__Instructions for the task__. Below are the records; count the lines that include the string "against" and give only that number.

__Data to examine__.
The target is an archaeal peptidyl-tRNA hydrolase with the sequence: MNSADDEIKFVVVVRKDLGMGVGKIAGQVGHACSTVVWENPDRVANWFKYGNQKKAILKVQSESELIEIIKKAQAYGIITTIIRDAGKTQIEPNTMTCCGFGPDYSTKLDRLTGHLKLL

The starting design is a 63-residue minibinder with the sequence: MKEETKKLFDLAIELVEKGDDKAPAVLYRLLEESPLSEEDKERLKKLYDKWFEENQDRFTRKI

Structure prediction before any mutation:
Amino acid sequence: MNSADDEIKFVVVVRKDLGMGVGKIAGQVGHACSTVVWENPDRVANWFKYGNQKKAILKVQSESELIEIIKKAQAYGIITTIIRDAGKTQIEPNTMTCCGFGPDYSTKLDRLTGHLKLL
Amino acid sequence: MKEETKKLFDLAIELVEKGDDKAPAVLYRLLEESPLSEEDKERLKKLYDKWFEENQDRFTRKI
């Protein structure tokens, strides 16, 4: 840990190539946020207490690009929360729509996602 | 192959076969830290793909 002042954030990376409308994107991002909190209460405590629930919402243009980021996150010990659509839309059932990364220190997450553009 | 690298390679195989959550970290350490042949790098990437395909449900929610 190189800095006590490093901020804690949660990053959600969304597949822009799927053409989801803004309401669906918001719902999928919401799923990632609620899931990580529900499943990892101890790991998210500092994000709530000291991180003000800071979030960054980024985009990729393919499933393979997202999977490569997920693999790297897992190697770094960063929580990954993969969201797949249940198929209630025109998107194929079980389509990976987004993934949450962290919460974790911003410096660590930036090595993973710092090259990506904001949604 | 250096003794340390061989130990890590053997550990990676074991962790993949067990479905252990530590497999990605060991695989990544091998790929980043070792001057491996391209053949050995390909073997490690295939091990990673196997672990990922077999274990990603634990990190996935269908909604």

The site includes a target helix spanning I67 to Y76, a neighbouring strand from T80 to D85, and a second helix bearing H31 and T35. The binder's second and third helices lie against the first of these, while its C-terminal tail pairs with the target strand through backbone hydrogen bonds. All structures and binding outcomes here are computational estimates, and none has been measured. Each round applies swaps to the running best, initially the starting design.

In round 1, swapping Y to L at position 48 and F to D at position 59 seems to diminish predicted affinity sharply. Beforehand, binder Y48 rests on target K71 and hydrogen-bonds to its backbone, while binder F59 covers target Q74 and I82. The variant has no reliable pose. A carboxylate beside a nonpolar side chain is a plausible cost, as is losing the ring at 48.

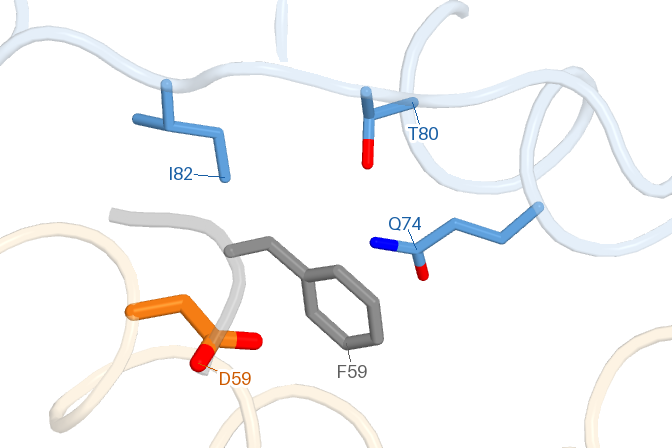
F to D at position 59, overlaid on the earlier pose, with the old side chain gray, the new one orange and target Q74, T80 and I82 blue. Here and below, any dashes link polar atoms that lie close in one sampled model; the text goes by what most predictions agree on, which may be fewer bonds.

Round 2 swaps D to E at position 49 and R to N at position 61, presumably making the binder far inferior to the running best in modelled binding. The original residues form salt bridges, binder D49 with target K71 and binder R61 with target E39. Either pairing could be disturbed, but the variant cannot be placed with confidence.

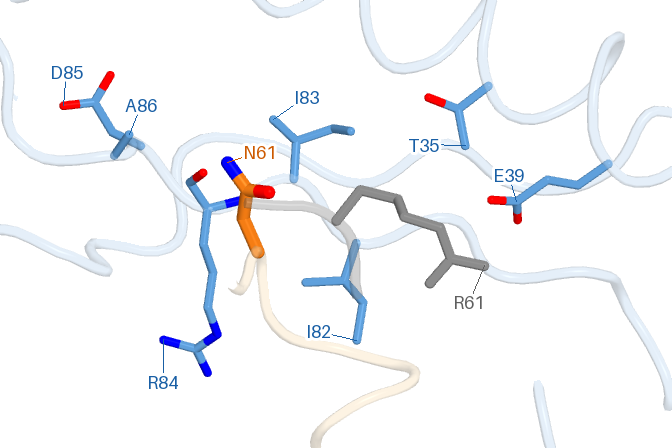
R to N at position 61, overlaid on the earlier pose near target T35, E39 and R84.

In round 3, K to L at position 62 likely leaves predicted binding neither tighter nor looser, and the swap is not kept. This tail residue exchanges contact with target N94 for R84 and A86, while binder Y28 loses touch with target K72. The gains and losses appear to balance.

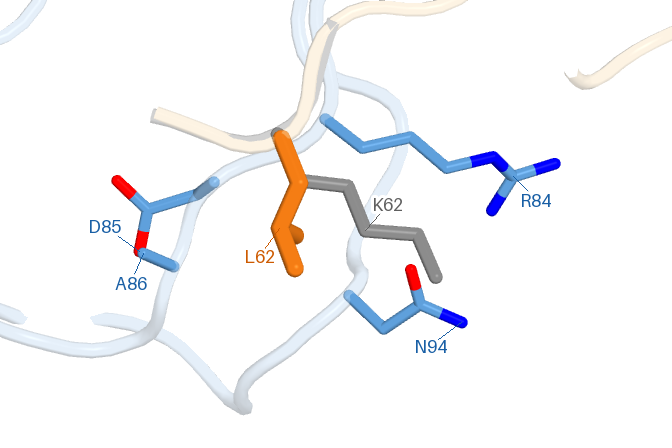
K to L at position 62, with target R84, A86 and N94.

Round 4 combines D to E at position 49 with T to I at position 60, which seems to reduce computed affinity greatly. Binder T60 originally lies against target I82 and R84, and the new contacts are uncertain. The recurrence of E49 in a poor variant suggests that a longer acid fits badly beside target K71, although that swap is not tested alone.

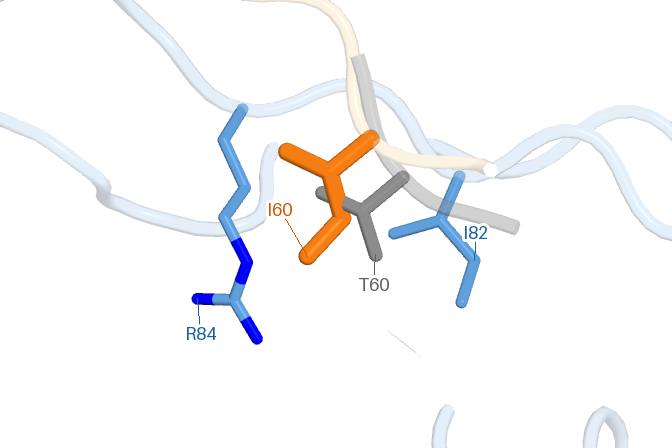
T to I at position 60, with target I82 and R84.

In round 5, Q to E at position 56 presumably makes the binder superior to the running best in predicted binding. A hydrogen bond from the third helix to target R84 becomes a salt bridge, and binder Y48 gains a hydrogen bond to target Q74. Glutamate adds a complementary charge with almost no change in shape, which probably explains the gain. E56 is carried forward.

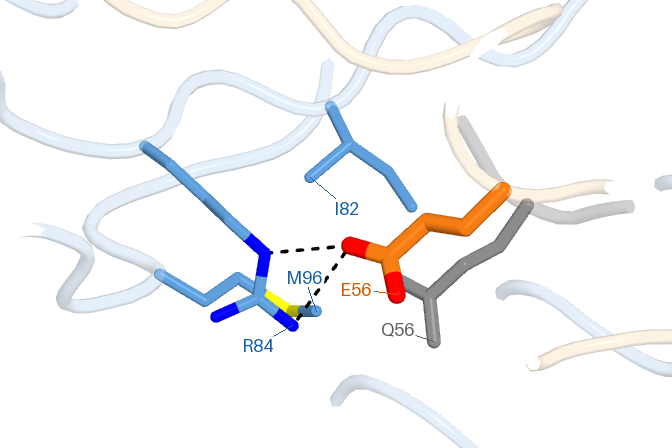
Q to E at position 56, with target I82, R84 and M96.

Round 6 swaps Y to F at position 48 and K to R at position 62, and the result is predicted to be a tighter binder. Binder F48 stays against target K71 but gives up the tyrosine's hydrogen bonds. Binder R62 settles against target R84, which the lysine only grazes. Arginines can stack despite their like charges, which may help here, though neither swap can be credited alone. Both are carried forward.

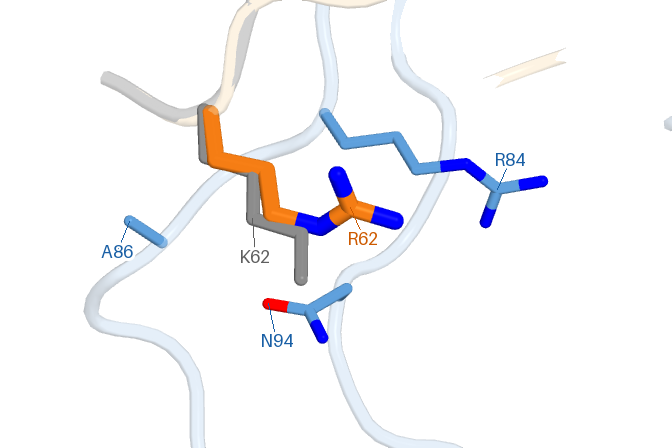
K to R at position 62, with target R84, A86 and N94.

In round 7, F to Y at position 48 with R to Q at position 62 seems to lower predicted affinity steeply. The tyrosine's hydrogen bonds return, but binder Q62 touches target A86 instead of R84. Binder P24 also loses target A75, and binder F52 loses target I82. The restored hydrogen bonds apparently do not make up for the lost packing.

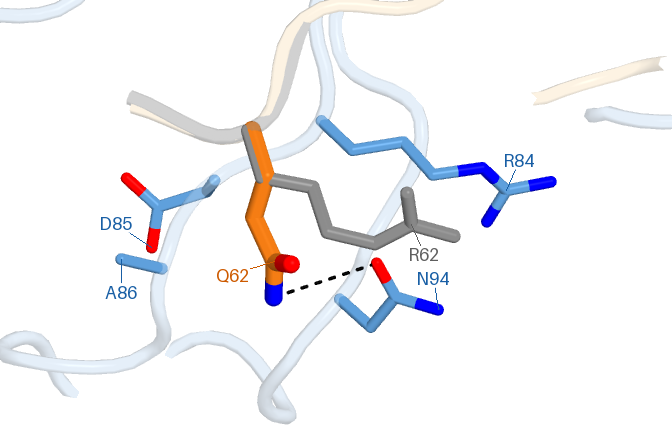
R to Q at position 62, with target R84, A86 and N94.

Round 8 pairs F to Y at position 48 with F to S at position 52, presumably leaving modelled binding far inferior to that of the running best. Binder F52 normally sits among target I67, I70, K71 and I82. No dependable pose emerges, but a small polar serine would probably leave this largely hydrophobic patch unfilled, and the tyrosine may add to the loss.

__Output for this exercise__. 3